Records from a data collection
★ ★ ★ ★ ★

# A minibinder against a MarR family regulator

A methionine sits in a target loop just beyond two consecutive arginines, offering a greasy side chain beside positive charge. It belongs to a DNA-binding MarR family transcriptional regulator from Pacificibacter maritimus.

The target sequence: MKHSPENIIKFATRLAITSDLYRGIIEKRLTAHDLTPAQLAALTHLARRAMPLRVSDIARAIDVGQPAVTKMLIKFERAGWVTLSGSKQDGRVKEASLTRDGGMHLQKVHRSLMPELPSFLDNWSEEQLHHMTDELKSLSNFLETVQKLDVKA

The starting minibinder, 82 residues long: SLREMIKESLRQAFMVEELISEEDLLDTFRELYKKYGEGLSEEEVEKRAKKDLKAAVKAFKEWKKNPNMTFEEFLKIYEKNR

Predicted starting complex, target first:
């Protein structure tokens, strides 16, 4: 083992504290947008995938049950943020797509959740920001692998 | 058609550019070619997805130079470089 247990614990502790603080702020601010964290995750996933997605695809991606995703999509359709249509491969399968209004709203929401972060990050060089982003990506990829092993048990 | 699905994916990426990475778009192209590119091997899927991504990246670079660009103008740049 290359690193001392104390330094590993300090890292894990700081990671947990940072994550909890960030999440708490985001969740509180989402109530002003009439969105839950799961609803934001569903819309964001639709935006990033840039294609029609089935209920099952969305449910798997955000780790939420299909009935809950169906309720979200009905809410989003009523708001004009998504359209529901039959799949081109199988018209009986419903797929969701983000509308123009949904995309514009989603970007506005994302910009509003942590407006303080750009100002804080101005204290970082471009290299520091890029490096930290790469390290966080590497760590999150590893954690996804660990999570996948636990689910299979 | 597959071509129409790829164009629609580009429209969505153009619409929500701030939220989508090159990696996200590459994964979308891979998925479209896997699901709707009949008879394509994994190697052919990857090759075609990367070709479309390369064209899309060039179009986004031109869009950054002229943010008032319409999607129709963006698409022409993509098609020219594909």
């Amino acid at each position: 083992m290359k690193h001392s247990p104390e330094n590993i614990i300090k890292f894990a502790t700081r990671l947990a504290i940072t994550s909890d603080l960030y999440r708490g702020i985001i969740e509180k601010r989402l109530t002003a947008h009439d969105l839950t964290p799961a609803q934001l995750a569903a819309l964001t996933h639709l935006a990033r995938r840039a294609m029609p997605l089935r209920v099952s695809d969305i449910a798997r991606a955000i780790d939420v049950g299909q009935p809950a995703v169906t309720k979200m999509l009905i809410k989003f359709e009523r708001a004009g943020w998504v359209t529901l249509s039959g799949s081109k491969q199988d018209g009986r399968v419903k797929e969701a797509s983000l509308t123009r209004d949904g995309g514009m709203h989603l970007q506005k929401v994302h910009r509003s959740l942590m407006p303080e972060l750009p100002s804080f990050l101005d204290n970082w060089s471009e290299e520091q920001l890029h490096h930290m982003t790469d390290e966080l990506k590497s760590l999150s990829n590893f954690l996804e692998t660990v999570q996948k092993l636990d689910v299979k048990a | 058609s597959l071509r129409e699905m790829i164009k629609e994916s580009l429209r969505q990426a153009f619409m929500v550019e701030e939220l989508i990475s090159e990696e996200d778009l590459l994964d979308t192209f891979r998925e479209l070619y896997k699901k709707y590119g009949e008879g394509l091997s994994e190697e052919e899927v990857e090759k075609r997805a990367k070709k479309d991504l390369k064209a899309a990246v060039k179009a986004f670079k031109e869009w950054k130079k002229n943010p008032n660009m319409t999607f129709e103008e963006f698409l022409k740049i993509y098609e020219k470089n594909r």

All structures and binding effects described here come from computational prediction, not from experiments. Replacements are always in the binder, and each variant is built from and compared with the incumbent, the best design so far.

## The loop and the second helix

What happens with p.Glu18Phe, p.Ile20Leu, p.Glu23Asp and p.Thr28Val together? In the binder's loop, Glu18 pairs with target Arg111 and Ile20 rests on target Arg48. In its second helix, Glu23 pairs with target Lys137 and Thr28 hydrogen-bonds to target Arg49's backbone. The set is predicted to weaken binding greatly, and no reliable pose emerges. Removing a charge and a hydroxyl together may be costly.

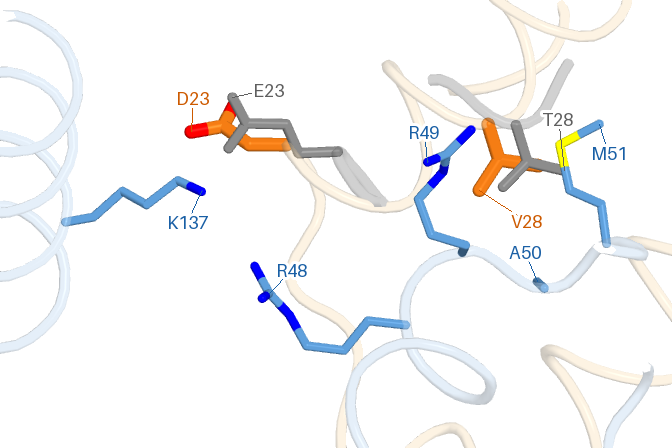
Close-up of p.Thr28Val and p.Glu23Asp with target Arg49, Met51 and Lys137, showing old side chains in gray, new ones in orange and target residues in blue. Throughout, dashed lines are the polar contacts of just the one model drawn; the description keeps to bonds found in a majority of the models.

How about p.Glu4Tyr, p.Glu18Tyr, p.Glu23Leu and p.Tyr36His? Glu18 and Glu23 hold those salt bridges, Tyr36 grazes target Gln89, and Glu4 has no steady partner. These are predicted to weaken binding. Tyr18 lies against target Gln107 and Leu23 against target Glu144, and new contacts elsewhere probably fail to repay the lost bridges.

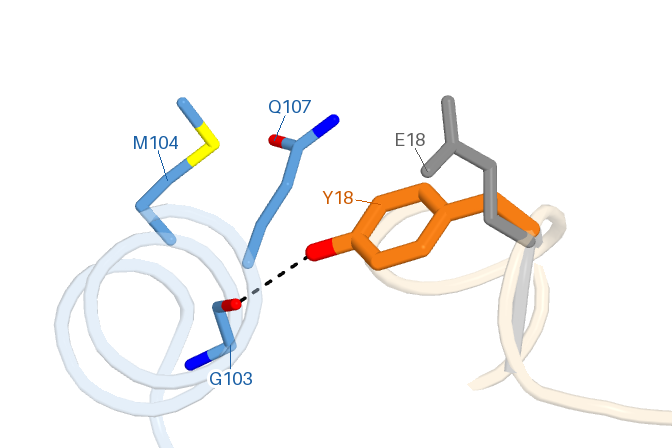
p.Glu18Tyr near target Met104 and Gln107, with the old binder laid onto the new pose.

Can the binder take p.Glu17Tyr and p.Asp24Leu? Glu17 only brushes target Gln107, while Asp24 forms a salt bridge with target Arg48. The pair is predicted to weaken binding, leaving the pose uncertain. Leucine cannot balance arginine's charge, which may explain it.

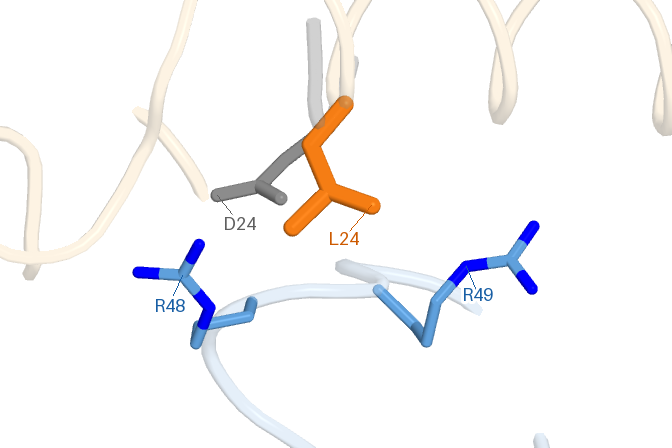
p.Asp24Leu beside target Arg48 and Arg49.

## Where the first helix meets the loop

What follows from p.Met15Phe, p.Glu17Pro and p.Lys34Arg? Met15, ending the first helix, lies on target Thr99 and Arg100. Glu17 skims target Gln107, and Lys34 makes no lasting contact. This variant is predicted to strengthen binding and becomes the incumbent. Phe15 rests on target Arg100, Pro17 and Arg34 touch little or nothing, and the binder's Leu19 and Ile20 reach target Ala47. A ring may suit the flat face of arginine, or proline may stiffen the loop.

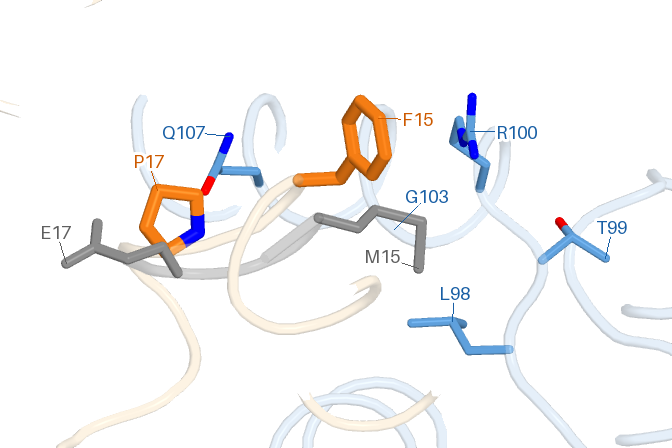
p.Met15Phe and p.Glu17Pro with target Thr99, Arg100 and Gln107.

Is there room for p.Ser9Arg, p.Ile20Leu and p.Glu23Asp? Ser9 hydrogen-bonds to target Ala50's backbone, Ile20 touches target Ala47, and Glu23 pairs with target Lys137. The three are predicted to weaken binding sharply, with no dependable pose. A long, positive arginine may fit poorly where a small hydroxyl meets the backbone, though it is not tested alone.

★ ★ ★ ★ ★

Activity ▸ Above are the entries; repeat their lines exactly, from the first through the one that contains "Predicted starting complex, target".

Result of this task ▸
# A minibinder against a MarR family regulator

A methionine sits in a target loop just beyond two consecutive arginines, offering a greasy side chain beside positive charge. It belongs to a DNA-binding MarR family transcriptional regulator from Pacificibacter maritimus.

The target sequence: MKHSPENIIKFATRLAITSDLYRGIIEKRLTAHDLTPAQLAALTHLARRAMPLRVSDIARAIDVGQPAVTKMLIKFERAGWVTLSGSKQDGRVKEASLTRDGGMHLQKVHRSLMPELPSFLDNWSEEQLHHMTDELKSLSNFLETVQKLDVKA

The starting minibinder, 82 residues long: SLREMIKESLRQAFMVEELISEEDLLDTFRELYKKYGEGLSEEEVEKRAKKDLKAAVKAFKEWKKNPNMTFEEFLKIYEKNR

Predicted starting complex, target first:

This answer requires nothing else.